*Records shown*.
+ + + +

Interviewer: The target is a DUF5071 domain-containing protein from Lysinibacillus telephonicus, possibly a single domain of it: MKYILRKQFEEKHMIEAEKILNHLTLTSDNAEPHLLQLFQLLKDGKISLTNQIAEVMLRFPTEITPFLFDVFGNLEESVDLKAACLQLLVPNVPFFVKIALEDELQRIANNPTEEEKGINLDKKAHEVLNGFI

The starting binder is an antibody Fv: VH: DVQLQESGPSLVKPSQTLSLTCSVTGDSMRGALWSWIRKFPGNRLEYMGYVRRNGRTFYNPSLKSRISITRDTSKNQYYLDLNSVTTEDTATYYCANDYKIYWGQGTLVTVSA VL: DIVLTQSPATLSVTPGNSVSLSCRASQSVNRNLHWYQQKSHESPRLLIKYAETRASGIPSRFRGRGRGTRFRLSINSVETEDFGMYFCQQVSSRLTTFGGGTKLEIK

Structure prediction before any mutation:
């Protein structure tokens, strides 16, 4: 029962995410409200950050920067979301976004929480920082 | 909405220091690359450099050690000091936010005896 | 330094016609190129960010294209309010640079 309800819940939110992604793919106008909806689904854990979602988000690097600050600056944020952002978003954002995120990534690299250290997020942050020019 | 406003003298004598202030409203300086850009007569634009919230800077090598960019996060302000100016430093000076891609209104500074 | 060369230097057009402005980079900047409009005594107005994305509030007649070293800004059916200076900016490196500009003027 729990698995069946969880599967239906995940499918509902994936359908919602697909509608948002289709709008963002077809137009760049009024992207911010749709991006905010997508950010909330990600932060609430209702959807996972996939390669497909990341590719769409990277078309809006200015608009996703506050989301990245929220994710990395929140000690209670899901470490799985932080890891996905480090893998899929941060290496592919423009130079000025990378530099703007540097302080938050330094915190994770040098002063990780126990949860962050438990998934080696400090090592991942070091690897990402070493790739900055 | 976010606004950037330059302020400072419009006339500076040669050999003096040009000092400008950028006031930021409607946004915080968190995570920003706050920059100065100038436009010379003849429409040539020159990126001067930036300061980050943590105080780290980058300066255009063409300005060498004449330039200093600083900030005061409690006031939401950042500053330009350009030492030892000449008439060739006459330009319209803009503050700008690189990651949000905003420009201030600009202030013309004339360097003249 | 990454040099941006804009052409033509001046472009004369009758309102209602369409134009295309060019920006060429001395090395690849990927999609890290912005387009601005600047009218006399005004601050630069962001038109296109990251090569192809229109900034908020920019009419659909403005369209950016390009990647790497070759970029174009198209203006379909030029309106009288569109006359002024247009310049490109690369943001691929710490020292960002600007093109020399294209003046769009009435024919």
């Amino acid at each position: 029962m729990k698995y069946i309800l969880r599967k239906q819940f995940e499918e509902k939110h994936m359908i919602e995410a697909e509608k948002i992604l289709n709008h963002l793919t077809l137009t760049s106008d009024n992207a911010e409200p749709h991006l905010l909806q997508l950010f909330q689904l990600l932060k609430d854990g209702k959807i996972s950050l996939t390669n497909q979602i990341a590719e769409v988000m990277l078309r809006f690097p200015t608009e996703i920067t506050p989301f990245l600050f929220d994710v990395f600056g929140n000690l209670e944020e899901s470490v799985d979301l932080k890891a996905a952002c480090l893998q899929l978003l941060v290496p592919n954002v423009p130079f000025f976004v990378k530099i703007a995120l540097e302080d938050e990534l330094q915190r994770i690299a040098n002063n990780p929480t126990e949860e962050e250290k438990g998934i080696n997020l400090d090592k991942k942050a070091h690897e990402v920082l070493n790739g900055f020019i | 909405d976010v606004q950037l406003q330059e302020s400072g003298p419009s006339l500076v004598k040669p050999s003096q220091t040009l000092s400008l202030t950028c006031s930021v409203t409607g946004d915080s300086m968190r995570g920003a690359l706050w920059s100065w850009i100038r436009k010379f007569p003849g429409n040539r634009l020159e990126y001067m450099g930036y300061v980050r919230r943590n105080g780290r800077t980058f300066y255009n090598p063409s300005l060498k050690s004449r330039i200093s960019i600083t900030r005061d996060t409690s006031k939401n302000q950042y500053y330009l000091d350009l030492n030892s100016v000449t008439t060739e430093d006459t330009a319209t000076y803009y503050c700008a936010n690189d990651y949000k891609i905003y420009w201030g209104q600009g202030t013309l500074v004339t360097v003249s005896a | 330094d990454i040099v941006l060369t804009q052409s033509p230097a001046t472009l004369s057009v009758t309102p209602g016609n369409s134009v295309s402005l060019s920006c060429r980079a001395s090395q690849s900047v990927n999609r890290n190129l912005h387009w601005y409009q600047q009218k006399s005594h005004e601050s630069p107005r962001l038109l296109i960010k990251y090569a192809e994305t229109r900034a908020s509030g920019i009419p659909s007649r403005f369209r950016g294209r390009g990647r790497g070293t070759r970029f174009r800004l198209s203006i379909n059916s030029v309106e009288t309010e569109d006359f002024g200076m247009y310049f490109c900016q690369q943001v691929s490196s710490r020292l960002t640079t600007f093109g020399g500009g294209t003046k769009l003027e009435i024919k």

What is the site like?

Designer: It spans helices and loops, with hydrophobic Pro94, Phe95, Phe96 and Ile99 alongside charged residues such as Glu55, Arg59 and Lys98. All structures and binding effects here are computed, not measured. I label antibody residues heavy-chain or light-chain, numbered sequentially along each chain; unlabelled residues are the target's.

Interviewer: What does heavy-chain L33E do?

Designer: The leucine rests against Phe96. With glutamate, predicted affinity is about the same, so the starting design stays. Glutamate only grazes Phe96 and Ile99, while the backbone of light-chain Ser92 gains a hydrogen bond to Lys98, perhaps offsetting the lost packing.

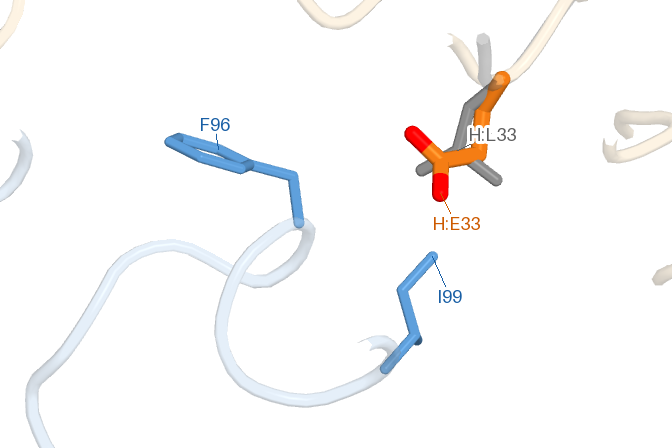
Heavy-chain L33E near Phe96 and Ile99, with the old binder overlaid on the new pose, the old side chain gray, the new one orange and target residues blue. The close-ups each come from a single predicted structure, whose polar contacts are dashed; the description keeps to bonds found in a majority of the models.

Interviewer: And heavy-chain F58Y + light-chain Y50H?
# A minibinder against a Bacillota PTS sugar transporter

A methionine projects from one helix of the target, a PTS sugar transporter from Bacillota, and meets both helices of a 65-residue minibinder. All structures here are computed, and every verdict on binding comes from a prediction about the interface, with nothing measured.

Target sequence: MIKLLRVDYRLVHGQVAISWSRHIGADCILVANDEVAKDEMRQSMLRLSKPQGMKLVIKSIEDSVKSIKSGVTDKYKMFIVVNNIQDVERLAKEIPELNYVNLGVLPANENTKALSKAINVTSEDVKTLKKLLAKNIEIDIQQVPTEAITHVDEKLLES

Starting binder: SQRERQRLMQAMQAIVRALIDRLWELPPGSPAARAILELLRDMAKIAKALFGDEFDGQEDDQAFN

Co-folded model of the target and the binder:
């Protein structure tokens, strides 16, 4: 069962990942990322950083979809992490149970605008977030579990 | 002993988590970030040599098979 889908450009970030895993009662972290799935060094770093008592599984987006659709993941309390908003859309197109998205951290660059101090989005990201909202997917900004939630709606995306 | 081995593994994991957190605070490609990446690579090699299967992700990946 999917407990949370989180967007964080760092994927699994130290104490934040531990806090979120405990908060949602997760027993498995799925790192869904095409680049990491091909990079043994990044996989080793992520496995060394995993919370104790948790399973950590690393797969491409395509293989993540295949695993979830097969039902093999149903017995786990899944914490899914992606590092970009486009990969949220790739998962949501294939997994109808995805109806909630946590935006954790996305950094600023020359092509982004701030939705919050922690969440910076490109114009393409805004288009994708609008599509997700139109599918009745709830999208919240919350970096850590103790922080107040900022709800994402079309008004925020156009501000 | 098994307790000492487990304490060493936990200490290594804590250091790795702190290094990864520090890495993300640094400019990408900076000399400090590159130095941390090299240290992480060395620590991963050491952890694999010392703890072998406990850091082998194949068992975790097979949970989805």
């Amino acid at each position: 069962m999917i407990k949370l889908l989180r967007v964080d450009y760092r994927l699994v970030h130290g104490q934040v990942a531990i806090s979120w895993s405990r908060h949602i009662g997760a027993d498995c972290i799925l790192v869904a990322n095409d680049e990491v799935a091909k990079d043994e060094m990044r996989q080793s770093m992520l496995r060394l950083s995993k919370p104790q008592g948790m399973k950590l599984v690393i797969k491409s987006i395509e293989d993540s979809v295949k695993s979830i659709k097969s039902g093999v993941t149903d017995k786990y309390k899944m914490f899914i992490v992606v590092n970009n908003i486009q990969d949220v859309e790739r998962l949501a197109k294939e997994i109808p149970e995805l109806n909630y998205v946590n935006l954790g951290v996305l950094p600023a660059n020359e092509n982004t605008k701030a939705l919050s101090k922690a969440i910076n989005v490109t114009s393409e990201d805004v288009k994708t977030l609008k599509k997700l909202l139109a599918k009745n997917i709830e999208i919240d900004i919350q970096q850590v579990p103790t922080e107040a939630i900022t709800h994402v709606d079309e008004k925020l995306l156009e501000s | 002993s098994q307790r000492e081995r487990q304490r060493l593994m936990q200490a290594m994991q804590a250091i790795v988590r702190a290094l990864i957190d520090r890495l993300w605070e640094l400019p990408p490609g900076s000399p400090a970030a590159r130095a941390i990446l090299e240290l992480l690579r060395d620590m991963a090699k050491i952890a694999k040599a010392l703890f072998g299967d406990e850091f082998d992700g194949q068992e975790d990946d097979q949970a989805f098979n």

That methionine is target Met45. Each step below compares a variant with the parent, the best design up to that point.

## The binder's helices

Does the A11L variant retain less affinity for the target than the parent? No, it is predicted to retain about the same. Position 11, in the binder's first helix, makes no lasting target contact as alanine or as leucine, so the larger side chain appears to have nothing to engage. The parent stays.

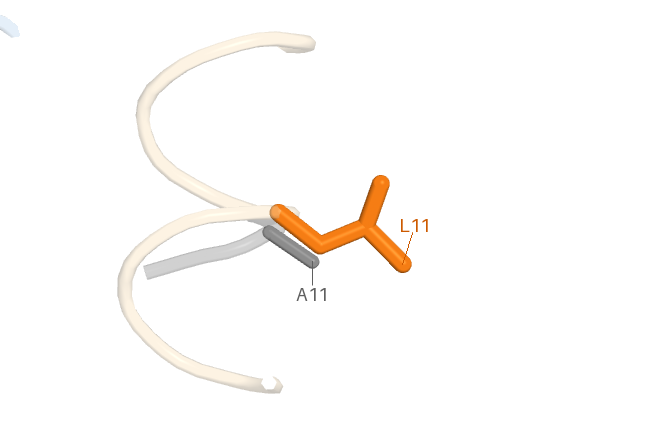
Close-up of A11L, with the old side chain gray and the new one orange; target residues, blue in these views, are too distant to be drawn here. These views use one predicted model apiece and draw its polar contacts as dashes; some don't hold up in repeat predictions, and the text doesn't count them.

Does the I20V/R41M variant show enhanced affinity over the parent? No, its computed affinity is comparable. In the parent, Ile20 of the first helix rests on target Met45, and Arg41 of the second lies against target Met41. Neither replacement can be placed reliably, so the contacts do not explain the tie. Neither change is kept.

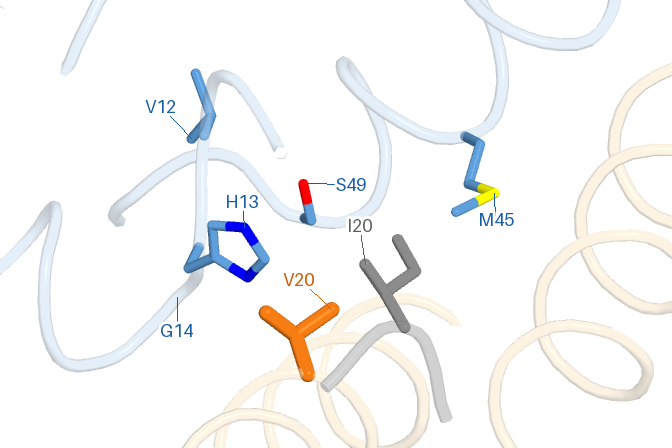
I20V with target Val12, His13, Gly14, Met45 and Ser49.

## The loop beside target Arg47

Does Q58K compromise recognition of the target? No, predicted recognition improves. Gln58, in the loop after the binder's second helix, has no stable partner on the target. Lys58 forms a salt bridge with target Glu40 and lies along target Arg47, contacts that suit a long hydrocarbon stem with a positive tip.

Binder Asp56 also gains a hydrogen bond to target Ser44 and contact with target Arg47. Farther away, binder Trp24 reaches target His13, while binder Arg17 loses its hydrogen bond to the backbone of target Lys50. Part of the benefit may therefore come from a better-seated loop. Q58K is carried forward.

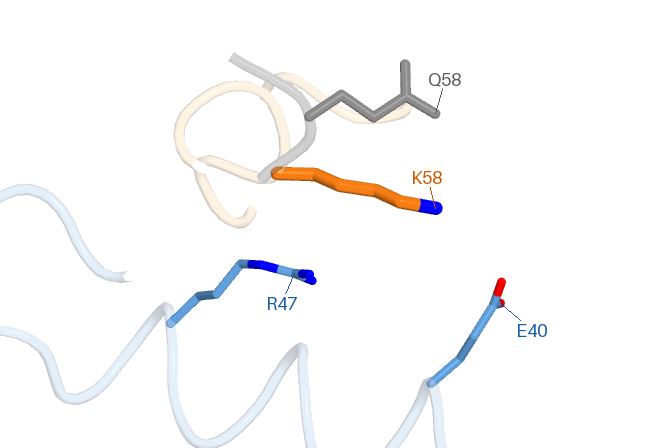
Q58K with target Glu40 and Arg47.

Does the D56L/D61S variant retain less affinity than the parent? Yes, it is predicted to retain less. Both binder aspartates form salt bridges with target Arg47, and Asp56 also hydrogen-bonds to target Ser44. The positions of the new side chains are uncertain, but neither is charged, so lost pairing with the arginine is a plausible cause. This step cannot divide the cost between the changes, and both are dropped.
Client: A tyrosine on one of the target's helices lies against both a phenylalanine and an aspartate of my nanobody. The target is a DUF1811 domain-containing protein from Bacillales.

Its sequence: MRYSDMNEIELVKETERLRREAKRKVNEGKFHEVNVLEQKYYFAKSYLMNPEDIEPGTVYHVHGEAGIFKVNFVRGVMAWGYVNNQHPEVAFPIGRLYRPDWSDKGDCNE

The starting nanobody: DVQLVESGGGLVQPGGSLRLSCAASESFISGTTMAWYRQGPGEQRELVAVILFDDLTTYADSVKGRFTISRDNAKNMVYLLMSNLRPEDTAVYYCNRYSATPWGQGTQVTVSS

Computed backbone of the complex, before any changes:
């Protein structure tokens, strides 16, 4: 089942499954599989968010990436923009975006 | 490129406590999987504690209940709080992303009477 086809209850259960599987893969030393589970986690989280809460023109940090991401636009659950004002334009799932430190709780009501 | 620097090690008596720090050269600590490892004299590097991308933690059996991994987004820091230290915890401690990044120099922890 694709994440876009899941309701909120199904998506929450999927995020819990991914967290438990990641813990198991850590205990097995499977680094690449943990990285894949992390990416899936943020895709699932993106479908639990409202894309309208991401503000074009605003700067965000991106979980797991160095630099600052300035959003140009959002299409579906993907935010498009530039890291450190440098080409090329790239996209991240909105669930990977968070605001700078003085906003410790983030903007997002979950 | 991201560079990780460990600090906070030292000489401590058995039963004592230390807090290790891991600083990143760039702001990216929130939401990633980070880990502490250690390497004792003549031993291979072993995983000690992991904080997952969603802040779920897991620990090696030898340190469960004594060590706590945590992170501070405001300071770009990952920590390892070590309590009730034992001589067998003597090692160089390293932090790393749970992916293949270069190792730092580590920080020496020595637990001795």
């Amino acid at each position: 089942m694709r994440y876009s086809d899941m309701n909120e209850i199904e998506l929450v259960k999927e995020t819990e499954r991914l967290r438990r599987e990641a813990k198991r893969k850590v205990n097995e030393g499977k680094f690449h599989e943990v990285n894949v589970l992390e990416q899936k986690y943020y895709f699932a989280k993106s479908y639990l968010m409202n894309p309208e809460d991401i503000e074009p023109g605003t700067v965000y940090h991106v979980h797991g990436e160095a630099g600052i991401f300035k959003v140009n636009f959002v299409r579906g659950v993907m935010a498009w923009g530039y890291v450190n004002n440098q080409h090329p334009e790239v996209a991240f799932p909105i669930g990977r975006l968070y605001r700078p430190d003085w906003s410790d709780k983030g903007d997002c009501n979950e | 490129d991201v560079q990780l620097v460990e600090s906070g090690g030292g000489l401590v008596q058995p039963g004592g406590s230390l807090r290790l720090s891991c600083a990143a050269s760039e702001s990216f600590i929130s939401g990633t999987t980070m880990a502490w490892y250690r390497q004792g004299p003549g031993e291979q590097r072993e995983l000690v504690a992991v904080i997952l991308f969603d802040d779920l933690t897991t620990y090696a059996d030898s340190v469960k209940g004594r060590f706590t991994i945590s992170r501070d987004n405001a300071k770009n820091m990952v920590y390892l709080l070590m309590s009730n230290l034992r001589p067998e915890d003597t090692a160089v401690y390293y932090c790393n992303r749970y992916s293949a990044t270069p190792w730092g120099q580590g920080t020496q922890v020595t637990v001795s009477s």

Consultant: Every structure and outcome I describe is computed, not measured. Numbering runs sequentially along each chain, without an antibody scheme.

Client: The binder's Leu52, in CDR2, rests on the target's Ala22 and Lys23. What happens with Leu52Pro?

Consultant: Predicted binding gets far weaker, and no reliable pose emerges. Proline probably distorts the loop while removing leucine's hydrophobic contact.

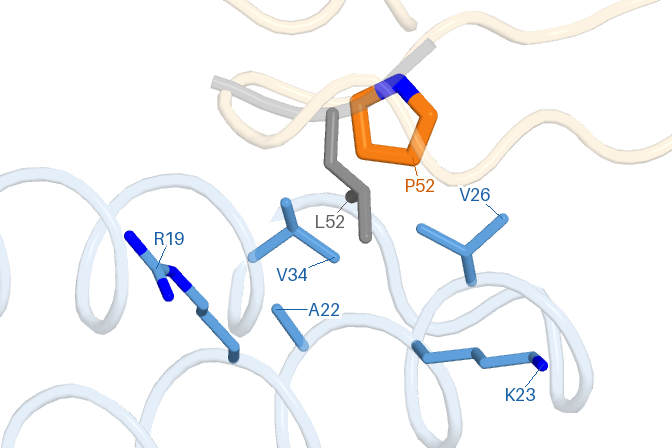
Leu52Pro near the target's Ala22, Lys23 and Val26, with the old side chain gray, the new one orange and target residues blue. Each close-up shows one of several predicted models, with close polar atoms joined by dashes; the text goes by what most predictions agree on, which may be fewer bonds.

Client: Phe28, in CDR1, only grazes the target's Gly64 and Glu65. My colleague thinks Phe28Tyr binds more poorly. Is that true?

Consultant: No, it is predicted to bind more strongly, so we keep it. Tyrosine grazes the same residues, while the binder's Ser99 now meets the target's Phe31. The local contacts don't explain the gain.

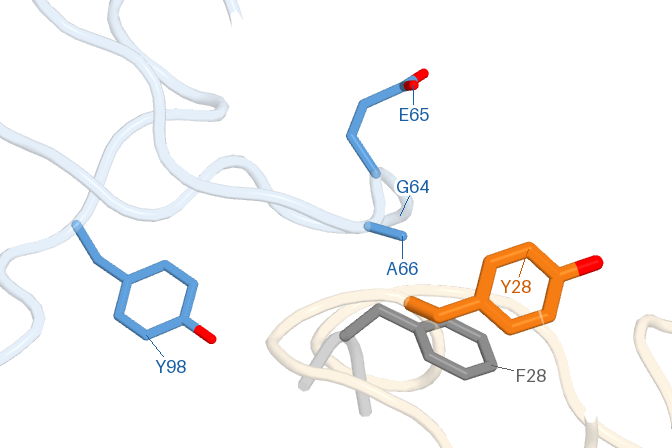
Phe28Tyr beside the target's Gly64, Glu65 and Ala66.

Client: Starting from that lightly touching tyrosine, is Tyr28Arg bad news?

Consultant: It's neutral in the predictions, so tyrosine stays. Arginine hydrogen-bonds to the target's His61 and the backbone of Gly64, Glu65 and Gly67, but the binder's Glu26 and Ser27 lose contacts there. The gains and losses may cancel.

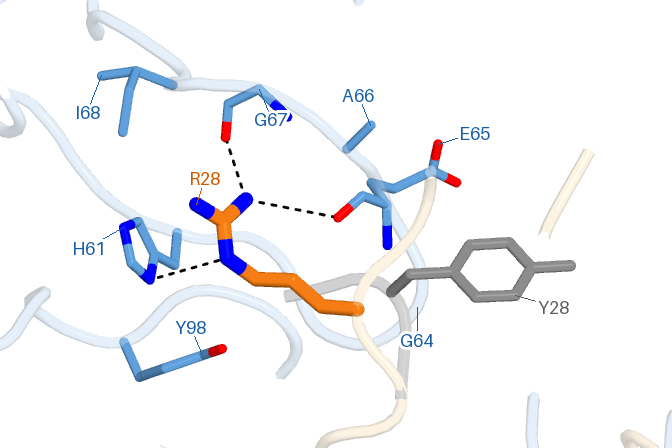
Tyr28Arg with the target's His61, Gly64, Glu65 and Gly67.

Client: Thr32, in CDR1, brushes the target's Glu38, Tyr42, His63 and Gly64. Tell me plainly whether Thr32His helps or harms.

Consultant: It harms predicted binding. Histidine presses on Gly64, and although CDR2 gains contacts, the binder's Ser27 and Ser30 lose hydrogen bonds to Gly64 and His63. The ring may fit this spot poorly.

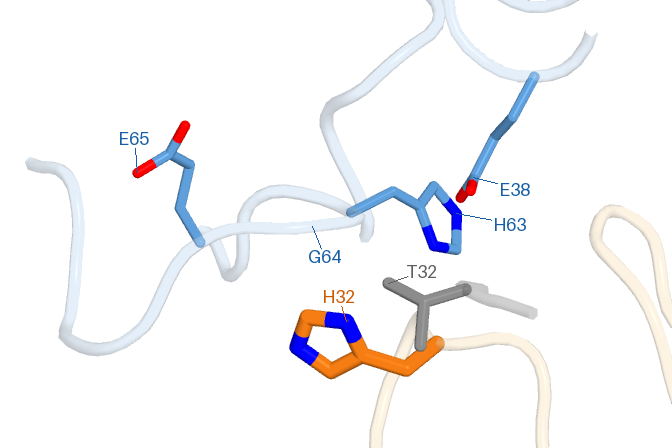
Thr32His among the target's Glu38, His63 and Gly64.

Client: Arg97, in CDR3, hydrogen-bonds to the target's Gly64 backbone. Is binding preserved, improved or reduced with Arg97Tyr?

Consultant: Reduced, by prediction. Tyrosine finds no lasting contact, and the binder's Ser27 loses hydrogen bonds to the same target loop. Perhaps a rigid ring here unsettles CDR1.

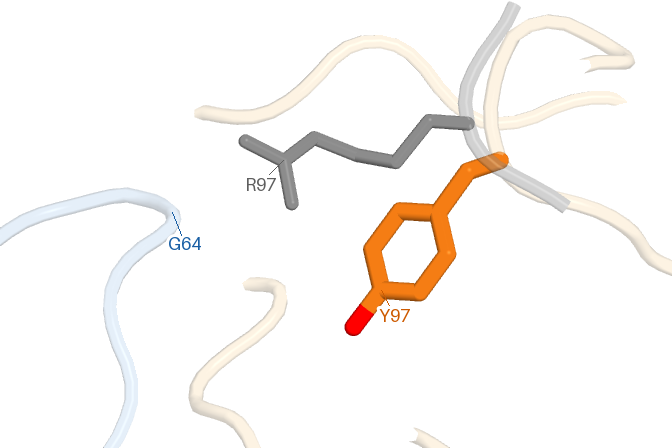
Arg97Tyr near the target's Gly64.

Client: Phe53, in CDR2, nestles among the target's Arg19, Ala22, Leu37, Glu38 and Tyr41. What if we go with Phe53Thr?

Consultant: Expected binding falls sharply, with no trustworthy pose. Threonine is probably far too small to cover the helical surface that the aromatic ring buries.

+ + + +

*Task goal*. Your answer must consist only of the lines from the one with "Arg97Tyr near the target's Gly64." through the final line of the entries, each retyped exactly.

*Response to this task*.
Arg97Tyr near the target's Gly64.

Client: Phe53, in CDR2, nestles among the target's Arg19, Ala22, Leu37, Glu38 and Tyr41. What if we go with Phe53Thr?

Consultant: Expected binding falls sharply, with no trustworthy pose. Threonine is probably far too small to cover the helical surface that the aromatic ring buries.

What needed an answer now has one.